In November 1996, China and India had agreed not to use guns along their 3,800 km-long border, known as the Line of Actual Control (LAC), which sports an occasional tendency to derail into a Line Out of Control.
Yet this was not just another Himalayan scuffle. Of course there were echoes of the 1962 Sino-Indian war -- which started pretty much the same way, leading Beijing to defeat New Delhi on the battlefield. But now the strategic chessboard is way more complex, part of the evolving 21st Century New Great Game.
Indian army marching in 1962 war, during which Indian Air Force was not used.
(Image by (Indian Defence Review)) Details DMCA
The situation had to be defused. Top military commanders from China and India finally met face to face this past weekend. And on Tuesday, Chinese Foreign Minister spokesman Zhao Lijian confirmed they "agreed to take necessary measures to promote a cooling of the situation."
The Indian Army concurred: "There was mutual consensus to disengage (...) from all frictions areas in Eastern Ladakh."
A day later, the breakthrough was confirmed at a videoconference meeting of the three foreign ministers of Russia, India and China, also known as the RICs: Sergey Lavrov, Subrahmanyam Jaishankar and Wang Yi. President Vladimir Putin, Prime Minister Narendra Modi and President Xi Jinping Xi will meet in person on the sidelines of the G-20 summit in Saudi Arabia next November.

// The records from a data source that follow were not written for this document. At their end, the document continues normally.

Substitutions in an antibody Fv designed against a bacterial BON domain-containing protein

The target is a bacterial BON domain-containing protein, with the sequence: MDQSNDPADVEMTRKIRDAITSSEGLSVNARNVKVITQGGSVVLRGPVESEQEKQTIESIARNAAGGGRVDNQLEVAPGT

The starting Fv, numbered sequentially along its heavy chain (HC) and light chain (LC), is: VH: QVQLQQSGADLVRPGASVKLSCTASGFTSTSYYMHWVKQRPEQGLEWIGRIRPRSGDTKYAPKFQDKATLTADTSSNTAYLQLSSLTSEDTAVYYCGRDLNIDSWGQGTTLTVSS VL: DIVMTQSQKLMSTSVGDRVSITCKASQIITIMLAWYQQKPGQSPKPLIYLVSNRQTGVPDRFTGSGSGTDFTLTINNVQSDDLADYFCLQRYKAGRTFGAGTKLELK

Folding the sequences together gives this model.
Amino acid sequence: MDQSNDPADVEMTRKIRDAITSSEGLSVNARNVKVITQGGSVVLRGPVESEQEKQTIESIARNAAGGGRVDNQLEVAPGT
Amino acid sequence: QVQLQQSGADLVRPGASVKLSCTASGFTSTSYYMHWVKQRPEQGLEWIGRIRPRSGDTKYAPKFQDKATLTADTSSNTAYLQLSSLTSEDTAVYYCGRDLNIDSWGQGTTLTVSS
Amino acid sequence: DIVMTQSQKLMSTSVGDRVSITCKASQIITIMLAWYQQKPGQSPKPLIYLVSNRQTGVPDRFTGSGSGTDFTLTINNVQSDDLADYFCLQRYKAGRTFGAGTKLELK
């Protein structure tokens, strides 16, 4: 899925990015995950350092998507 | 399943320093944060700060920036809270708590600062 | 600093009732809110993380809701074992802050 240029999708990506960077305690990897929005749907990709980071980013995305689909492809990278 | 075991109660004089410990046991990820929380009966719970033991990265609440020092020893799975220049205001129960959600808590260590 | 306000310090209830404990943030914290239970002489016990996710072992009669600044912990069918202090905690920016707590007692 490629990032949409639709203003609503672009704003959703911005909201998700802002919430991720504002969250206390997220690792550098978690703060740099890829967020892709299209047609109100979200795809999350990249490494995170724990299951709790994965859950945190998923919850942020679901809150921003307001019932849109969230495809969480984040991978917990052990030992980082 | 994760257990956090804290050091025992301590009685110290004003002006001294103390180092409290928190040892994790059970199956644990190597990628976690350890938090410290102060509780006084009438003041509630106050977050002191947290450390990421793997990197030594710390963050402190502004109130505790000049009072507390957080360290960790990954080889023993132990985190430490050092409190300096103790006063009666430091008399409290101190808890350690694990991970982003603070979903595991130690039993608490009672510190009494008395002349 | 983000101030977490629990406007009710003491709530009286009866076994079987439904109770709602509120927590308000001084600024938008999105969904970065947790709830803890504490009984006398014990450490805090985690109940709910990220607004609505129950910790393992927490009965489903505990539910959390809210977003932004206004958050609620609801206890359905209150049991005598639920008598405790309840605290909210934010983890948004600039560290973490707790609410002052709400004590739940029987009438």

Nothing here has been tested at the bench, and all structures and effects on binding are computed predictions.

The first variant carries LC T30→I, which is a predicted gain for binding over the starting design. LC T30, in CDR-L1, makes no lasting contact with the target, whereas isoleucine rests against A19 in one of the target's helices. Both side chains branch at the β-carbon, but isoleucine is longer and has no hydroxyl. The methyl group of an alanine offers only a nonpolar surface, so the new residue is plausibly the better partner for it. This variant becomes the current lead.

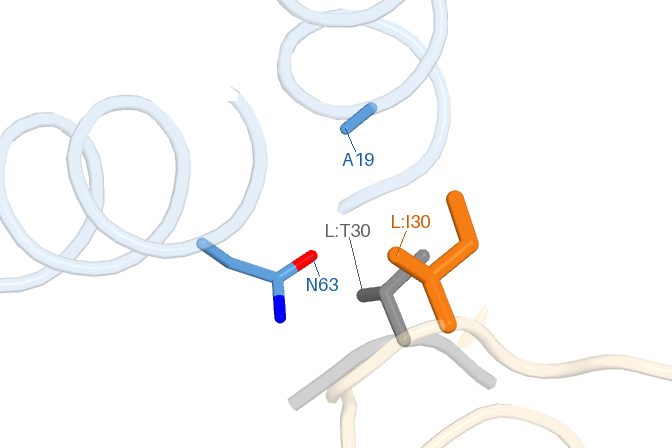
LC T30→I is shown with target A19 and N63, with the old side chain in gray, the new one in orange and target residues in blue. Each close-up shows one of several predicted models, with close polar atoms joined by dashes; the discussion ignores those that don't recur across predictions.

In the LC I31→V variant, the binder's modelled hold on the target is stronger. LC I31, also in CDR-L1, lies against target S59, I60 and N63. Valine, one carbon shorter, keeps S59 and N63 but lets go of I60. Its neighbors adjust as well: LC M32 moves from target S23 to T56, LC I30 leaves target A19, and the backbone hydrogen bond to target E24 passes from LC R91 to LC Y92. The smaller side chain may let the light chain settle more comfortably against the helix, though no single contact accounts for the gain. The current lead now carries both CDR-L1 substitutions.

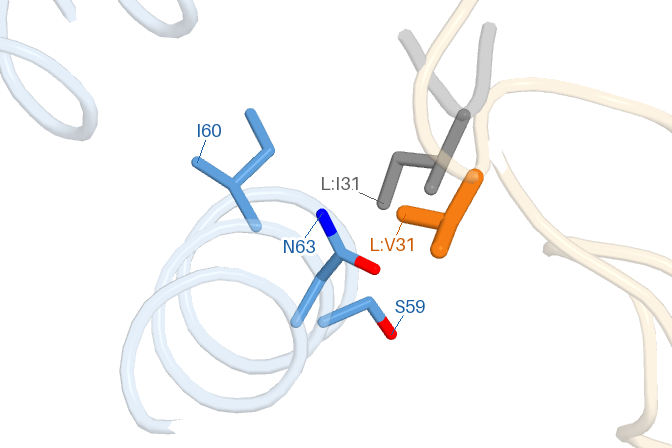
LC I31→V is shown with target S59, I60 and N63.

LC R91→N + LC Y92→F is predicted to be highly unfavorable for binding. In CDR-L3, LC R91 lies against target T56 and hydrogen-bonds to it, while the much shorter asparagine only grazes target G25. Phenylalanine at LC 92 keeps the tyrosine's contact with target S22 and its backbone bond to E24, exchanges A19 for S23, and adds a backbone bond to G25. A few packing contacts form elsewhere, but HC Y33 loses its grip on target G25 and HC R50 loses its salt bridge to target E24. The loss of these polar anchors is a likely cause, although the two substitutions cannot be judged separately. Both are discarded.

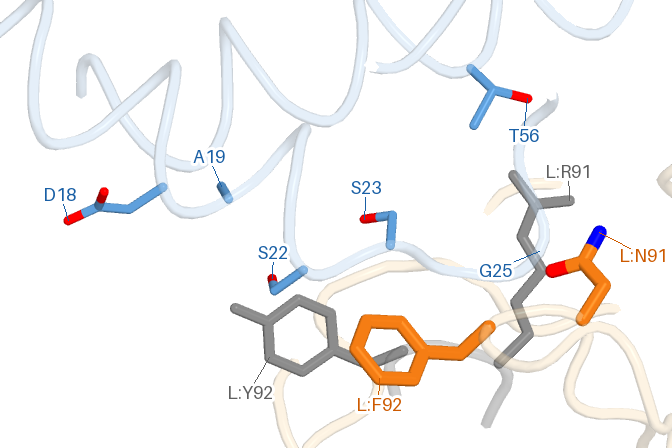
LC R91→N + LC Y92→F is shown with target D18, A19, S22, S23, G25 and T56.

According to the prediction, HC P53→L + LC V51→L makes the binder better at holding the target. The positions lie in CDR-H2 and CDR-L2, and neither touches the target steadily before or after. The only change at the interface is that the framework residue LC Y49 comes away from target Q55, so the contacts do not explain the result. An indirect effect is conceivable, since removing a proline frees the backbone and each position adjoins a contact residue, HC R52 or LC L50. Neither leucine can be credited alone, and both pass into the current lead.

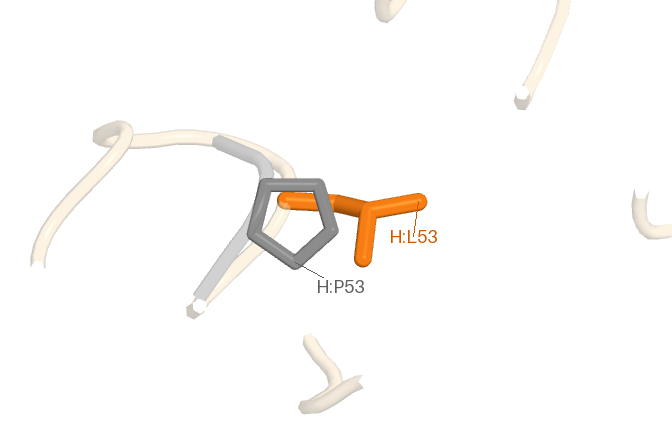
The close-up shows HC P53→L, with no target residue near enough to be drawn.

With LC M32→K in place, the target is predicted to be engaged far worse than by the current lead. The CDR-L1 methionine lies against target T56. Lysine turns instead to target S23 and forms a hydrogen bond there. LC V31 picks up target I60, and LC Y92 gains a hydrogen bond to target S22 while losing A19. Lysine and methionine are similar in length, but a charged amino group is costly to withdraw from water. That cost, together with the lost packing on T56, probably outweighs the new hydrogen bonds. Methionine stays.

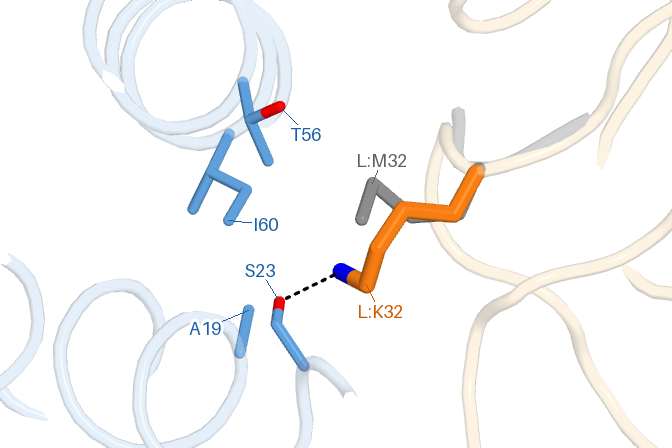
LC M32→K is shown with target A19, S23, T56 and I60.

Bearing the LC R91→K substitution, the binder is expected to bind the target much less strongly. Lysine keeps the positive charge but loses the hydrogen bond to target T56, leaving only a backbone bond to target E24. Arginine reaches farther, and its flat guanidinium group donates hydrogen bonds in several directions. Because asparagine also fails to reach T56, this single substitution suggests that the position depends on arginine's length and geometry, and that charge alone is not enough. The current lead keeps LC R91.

And that will follow probably another videoconference special next month, in St. Petersburg, during the combined summits of the BRICS and the Shanghai Cooperation Organization (SCO.)
So How Did We Get Here?
Our Himalayan drama starts way back in October 1947, when the Maharaja of Kashmir signed an Instrument of Accession -- joining the dominion of India in return for military support. As much as the Raj, Kashmir was also partitioned: West and North became Azad ("Free") Kashmir and Gilgit-Baltistan, under Pakistan; the state of Jammu and Kashmir was to become an autonomous part of India; and significantly Aksai Chin, historically part of Tibet, became part of China.
On a personal level, this has always been among my top "roof of the world" travel/reporting areas. Not only for the unrivalled, breathtaking geological apotheosis, but for the people -- Hunzakut, Baltistanis, Kashmiris, Tibetans.
Both Kashmirs -- Pakistani and Indian -- are majority Muslim. Everywhere you go you feel you're in Central Asia, not India. Barren Aksai Chin is virtually population-free, apart from scattered military posts. Eastern Ladakh, historically and culturally, was part of the Tibetan plateau. The people are Buddhist, and speak a similar Tibetan dialect to the people of Aksai Chin.